- EXERCISE DIRECTIONS -
Return only those lines of the records below in which "tryptophan" appears.

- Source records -
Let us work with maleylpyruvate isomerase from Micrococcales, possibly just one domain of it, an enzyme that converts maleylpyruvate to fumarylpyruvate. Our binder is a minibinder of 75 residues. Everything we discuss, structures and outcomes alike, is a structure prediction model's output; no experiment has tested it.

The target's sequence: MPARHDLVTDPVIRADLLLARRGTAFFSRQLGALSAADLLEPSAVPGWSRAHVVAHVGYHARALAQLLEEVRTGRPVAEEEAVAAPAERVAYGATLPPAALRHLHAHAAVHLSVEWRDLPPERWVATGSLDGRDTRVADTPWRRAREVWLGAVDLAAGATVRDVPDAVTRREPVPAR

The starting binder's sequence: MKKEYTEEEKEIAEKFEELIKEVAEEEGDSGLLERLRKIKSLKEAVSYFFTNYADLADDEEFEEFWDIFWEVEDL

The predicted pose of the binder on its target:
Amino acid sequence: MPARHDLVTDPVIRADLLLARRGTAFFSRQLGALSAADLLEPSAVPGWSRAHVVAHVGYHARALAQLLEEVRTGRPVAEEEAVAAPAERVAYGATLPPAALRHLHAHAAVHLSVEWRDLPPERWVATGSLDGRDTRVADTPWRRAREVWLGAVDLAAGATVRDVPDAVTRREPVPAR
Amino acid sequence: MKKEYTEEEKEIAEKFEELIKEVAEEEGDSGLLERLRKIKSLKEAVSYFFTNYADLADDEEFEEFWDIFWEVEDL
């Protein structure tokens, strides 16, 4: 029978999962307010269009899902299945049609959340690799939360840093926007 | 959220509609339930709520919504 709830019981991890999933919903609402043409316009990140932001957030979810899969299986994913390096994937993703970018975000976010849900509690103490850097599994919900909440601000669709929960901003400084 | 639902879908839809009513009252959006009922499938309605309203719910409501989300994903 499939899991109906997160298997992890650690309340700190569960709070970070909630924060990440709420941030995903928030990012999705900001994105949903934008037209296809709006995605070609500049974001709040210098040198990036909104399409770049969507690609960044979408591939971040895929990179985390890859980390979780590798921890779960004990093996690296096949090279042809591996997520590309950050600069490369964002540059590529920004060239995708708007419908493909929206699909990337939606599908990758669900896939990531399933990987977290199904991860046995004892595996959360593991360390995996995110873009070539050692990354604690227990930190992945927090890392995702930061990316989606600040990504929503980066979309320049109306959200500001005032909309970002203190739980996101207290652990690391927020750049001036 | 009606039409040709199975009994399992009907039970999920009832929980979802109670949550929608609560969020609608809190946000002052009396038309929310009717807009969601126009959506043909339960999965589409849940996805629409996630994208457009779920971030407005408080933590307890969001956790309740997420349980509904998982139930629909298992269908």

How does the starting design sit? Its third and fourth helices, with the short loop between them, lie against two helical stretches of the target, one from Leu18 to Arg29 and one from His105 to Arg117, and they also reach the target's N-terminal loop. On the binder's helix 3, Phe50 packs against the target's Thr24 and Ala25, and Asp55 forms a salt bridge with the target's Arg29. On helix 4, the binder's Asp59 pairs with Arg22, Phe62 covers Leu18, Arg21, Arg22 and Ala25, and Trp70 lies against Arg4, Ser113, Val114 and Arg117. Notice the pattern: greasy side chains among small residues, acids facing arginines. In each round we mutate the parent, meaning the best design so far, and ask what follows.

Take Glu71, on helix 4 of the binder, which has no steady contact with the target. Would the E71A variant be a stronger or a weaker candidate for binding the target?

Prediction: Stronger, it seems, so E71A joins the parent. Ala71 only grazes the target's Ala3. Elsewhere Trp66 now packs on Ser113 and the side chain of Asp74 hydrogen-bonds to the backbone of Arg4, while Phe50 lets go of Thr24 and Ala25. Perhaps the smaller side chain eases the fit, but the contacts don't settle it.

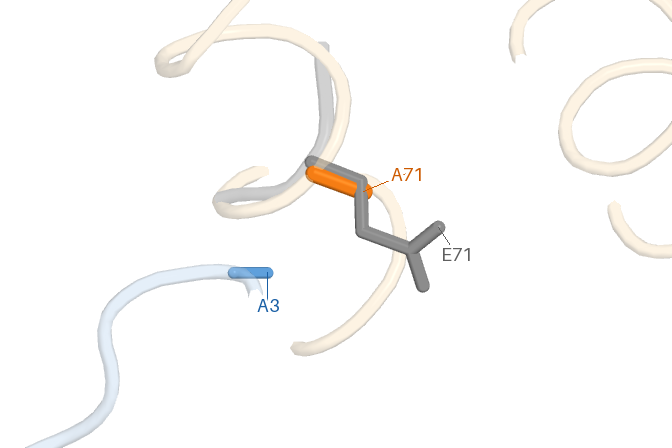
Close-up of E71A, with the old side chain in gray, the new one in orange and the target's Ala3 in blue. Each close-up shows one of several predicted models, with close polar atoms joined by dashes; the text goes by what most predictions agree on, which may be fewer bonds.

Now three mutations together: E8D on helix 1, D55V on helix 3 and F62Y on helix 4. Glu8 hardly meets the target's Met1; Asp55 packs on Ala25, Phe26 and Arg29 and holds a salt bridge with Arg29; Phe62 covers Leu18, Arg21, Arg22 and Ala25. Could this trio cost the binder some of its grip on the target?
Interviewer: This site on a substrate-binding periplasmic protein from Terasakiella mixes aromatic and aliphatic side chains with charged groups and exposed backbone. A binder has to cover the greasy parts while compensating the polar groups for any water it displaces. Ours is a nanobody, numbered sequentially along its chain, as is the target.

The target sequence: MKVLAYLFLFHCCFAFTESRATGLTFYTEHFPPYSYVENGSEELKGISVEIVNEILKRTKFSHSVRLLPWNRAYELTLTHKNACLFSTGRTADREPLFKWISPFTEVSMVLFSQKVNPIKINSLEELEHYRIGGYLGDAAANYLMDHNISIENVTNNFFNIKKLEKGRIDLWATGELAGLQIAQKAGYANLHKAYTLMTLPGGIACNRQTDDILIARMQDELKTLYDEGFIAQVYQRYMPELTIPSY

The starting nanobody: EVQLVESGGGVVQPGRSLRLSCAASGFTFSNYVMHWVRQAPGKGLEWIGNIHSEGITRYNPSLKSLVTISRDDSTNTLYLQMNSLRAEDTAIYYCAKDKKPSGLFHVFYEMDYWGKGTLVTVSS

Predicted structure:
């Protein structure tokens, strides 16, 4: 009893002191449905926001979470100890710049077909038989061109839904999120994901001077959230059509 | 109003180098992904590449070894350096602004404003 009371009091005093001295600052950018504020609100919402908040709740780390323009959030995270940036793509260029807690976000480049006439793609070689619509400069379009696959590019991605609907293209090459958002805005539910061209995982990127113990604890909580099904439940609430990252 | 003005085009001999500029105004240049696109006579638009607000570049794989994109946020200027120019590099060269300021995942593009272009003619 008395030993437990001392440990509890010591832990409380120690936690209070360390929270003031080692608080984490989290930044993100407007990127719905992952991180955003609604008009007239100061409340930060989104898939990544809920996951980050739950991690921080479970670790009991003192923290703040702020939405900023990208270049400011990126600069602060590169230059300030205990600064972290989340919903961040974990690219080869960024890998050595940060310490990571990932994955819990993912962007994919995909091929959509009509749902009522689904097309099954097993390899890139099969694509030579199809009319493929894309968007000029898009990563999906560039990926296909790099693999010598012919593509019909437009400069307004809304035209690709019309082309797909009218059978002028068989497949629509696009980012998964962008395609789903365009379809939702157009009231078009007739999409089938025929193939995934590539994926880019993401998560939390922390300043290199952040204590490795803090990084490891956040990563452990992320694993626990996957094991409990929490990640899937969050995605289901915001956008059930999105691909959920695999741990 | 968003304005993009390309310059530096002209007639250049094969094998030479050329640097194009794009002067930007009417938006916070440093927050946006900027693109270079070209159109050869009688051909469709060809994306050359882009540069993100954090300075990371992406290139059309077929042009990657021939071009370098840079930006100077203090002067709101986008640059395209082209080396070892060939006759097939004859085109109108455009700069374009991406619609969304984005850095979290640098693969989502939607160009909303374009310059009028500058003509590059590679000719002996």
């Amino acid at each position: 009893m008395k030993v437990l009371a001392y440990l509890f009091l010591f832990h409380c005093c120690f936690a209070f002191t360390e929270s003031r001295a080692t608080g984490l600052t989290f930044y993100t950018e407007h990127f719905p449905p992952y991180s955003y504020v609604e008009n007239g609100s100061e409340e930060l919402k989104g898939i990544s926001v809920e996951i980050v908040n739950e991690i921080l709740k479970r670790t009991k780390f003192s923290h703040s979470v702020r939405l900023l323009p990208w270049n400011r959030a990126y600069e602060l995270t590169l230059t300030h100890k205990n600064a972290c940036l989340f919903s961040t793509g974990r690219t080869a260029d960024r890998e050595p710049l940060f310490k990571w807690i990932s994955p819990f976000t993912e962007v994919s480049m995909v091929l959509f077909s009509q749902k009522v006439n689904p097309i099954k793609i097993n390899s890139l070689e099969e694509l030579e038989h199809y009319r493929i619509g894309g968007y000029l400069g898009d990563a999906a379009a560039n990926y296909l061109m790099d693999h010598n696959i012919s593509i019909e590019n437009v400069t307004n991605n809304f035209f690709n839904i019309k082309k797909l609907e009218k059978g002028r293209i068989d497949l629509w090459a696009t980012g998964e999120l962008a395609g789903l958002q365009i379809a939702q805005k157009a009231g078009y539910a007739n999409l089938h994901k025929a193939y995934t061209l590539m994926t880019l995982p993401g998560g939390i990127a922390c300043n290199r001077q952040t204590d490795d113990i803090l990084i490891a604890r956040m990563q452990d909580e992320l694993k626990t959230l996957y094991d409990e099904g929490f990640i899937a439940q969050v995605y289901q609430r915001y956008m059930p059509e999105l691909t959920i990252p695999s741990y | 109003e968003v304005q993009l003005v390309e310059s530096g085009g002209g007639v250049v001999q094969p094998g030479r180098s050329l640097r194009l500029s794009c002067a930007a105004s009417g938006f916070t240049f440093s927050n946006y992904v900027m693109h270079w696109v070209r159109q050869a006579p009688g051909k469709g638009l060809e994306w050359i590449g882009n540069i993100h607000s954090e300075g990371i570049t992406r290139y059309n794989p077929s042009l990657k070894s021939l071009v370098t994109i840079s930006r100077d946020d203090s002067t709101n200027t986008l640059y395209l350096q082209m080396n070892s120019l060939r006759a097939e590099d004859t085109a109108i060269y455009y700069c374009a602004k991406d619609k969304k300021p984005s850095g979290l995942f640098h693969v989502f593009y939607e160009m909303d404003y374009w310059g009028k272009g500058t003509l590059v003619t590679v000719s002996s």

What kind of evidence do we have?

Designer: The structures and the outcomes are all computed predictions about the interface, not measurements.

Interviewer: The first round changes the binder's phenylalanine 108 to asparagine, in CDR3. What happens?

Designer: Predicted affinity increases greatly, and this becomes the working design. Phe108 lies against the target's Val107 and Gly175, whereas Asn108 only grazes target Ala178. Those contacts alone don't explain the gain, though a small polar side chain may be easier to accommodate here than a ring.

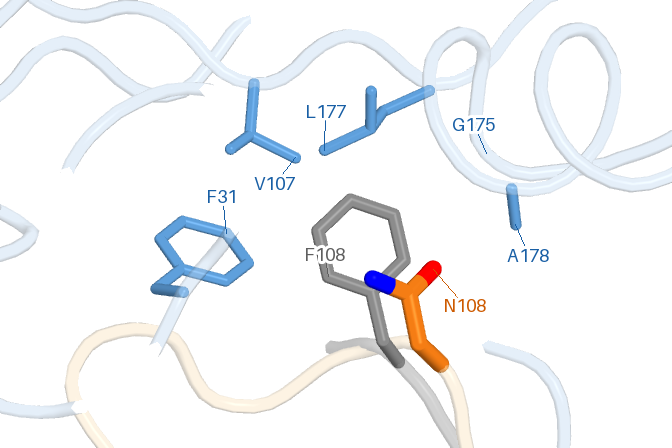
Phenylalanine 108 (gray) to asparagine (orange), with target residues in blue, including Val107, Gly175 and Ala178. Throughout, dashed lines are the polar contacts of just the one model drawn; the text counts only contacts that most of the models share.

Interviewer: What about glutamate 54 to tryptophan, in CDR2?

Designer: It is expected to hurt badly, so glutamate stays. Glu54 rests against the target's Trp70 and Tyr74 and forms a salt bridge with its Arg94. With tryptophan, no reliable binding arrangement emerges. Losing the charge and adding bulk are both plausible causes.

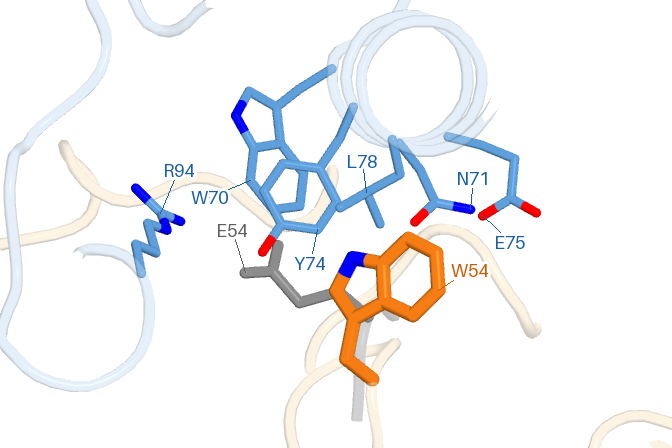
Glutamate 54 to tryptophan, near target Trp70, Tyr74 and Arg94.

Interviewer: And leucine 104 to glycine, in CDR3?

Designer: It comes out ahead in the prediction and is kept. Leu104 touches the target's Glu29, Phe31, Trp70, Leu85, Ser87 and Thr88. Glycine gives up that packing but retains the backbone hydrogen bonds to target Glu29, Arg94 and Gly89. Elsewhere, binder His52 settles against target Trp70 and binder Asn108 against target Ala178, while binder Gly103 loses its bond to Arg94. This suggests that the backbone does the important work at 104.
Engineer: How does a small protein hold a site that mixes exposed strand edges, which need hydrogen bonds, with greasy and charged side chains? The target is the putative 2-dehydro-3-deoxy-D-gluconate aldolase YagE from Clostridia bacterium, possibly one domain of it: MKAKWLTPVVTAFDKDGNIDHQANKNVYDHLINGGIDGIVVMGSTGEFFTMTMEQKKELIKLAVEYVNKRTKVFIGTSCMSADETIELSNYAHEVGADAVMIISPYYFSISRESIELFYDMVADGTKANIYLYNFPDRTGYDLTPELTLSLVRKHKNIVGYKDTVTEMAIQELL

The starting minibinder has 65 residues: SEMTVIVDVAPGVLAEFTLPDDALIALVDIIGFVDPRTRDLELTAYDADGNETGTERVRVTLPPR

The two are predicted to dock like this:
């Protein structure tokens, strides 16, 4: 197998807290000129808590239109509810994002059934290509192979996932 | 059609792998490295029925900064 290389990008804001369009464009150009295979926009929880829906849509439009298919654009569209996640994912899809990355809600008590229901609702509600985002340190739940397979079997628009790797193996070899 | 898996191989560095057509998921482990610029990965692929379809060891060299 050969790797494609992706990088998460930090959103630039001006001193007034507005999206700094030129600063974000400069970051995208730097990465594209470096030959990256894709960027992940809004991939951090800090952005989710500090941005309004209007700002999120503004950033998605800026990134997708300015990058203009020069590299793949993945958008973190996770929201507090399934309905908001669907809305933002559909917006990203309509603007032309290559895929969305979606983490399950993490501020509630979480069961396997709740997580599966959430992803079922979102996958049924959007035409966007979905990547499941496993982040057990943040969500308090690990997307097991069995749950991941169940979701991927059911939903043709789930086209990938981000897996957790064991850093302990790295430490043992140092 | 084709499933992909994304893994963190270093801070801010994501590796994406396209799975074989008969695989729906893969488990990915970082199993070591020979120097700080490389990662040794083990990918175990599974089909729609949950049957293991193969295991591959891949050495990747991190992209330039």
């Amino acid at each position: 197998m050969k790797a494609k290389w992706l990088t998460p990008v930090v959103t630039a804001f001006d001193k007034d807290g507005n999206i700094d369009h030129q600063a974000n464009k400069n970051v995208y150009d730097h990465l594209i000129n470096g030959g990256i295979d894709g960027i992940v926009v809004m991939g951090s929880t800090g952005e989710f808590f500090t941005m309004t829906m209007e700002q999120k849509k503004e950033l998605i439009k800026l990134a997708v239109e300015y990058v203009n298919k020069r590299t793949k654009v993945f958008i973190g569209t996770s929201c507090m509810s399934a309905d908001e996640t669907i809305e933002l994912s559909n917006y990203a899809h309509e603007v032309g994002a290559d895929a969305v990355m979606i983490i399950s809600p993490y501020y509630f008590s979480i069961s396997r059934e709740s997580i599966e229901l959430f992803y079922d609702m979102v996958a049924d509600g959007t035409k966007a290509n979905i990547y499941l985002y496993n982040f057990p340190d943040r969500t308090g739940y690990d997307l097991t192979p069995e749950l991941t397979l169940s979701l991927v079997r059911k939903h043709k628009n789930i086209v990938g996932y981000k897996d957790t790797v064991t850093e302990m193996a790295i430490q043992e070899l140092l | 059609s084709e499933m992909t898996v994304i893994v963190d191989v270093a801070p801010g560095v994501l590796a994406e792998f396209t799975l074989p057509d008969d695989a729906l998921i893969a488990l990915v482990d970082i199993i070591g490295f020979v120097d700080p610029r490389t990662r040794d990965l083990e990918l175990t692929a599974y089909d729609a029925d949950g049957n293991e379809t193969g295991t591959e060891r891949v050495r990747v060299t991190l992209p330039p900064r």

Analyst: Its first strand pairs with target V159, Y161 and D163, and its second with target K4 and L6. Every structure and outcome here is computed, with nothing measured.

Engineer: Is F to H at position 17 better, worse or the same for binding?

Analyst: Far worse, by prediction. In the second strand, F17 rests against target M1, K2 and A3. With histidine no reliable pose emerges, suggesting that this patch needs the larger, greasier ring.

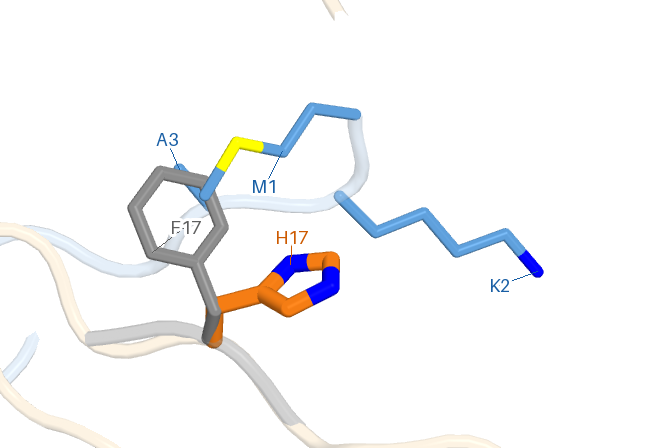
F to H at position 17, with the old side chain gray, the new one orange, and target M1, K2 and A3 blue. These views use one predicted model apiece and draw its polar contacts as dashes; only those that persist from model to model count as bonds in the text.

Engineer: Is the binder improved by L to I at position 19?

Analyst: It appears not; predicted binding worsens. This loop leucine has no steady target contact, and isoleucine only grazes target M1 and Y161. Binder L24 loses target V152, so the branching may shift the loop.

- RESPONSE BELOW -
Interviewer: What about glutamate 54 to tryptophan, in CDR2?
Designer: It is expected to hurt badly, so glutamate stays. Glu54 rests against the target's Trp70 and Tyr74 and forms a salt bridge with its Arg94. With tryptophan, no reliable binding arrangement emerges. Losing the charge and adding bulk are both plausible causes.
Glutamate 54 to tryptophan, near target Trp70, Tyr74 and Arg94.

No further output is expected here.